Julia Alvarez, BEARSPACE
Corine’s paintings combine delicate details with pastel colours to create fragile, yet beautiful scenes and figures. Her works are deliberately soothing and would make a calming and contemplative edition to any room.
“This beautiful and striking artwork by French artist Corine Ko is one of a series of equally lovely large-scale pieces depicting contemplative figures dressed in ballgowns, positioned against pale abstract backgrounds. Under Ko’s skilful hand, the colourful painted skirts have intensity and depth: full, layered and flowing, the material drips away into the earth. The figures do not gaze back at us but are bound up in their own thoughts; the subject of ‘The Incantation’ appears to long for the robin to carry her or her dreams elsewhere. Invariably, the figures are presented outdoors, in landscapes of interesting and varied textures and materials. The subject and content of these works by Ko would provide long-term fascination and enjoyment.”

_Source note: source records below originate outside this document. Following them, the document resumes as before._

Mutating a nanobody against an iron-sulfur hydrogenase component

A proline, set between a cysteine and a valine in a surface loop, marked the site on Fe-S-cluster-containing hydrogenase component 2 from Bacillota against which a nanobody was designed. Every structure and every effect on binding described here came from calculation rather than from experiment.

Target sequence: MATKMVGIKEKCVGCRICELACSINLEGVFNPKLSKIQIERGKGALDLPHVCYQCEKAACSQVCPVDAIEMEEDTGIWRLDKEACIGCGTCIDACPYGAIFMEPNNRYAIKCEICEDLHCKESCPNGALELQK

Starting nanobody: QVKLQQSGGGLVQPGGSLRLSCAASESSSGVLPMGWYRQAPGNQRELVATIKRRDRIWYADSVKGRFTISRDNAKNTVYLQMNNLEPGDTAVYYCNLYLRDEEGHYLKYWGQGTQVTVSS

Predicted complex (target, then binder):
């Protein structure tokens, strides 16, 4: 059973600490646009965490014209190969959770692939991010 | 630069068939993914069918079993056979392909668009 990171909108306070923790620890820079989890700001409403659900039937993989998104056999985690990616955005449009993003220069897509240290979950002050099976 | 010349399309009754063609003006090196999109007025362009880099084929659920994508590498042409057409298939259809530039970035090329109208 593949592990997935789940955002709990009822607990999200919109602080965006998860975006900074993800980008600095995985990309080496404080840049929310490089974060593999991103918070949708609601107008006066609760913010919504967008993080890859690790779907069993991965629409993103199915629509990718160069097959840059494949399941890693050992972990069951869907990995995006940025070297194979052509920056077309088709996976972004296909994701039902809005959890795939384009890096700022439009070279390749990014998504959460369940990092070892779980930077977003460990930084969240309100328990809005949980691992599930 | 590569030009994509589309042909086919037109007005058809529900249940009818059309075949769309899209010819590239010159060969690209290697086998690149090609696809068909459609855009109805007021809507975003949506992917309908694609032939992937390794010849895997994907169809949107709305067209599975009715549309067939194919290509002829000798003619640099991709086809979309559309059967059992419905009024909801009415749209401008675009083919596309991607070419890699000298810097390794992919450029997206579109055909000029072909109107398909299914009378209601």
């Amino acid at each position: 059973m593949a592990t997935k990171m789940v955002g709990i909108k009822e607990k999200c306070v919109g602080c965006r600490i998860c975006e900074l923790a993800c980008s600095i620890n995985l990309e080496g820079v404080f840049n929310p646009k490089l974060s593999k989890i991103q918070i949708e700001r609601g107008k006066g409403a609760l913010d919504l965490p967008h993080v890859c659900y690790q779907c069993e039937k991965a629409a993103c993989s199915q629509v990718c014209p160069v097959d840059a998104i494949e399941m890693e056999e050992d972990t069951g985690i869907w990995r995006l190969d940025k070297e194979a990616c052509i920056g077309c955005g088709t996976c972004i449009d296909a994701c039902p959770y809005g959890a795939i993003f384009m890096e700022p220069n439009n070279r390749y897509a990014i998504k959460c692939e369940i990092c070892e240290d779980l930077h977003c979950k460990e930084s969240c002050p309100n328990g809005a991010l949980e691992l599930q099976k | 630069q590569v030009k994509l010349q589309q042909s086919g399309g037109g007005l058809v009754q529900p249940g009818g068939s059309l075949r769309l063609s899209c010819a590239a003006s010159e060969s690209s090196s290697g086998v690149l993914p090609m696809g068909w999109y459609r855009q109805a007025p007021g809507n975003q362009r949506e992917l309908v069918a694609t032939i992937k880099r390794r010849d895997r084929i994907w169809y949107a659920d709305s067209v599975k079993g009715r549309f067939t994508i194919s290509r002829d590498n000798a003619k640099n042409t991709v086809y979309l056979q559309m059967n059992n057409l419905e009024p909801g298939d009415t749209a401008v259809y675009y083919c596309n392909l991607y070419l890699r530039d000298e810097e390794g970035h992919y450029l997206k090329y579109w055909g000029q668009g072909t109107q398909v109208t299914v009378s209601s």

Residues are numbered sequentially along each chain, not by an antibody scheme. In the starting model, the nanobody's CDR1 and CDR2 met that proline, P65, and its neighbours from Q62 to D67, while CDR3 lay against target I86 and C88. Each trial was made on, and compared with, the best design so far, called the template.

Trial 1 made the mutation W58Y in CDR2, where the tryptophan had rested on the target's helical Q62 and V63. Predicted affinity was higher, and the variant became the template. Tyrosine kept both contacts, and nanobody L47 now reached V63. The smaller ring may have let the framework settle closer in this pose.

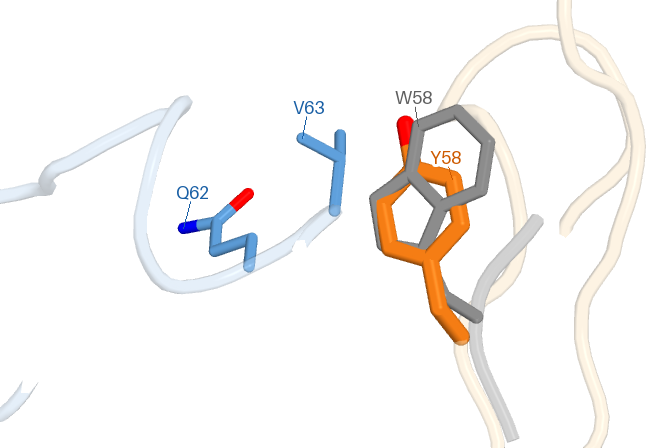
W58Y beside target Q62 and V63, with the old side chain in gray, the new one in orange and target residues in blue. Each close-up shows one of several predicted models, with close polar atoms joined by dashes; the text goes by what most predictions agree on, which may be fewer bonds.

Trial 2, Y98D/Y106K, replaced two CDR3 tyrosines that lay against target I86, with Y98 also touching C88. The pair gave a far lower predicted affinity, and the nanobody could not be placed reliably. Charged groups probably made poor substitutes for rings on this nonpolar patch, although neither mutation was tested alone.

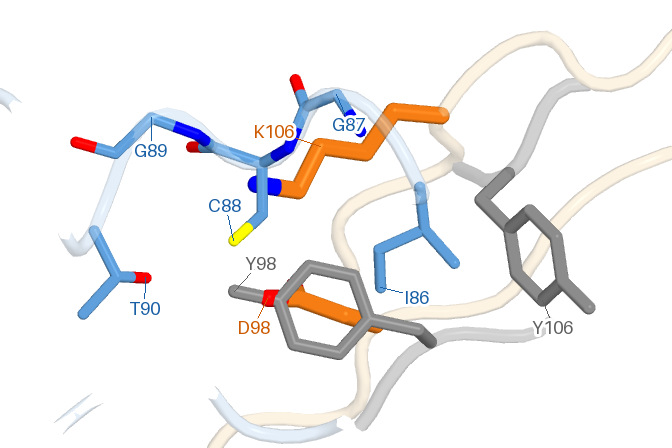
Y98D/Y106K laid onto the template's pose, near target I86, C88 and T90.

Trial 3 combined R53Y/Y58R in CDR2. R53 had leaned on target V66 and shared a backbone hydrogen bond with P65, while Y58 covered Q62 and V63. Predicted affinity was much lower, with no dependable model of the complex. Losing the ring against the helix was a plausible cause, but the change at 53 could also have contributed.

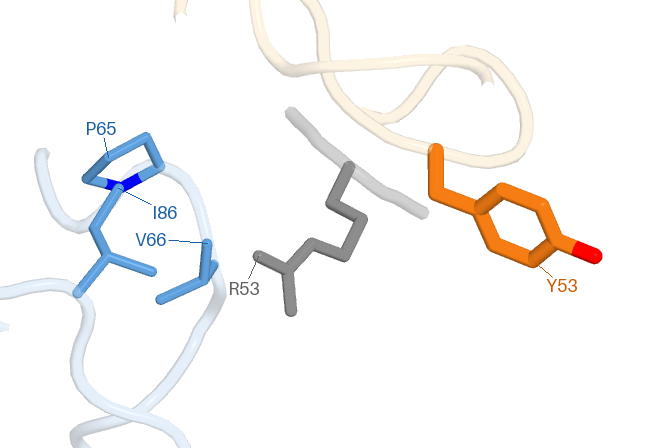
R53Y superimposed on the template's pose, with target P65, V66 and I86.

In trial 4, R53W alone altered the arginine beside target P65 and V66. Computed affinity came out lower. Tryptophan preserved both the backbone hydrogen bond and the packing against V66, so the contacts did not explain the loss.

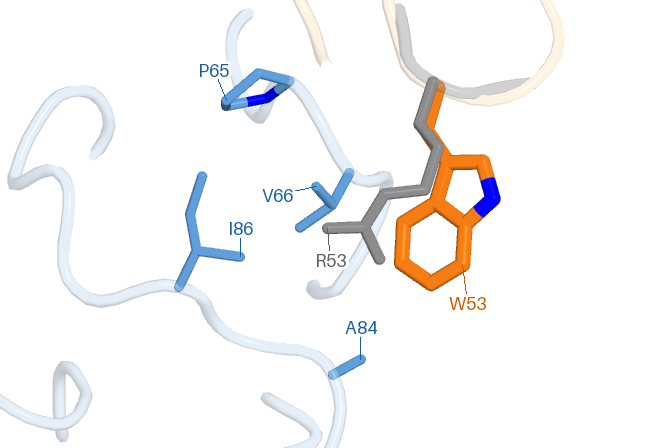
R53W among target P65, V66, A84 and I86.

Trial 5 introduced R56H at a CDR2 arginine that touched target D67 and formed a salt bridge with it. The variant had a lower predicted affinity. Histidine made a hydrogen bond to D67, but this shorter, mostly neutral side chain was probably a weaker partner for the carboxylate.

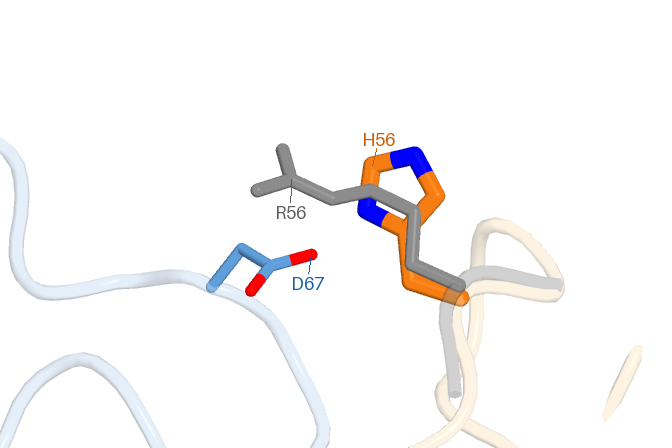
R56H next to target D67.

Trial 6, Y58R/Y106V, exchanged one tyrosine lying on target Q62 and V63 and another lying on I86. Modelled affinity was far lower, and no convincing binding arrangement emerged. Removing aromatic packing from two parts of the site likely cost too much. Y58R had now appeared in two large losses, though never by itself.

“Corine paints with very diluted acrylic and ink, using various materials to create her identifiable style, all contributing to the timeless and sometimes accidental journey. The material never seems under control, nor locked in a definitive form. Her paintings suggest a subtle invitation to share what makes us human. By creating places of meditation and contemplation, the viewer is invited to walk, rest and dream as the cathartic experience soothes and nourishes.”
Eleanor Wardle, Paragon Gallery
Originally from India, and now based in Bristol, Chitra has shown at the Bristol fair since 2011. Her prints depict buildings and landscapes which take inspiration from ancient Indian historical sites and artistic traditions and are brilliantly bright additions to this year’s fair.
“Chitra produces stunning silkscreen prints of both depth and intricacy. The vibrant colours she uses reflect her Indian heritage and make the pieces real showstoppers! Chitra has a unique talent as a printmaker and is one to watch, having already had work exhibited at the RA on more than one occasion.”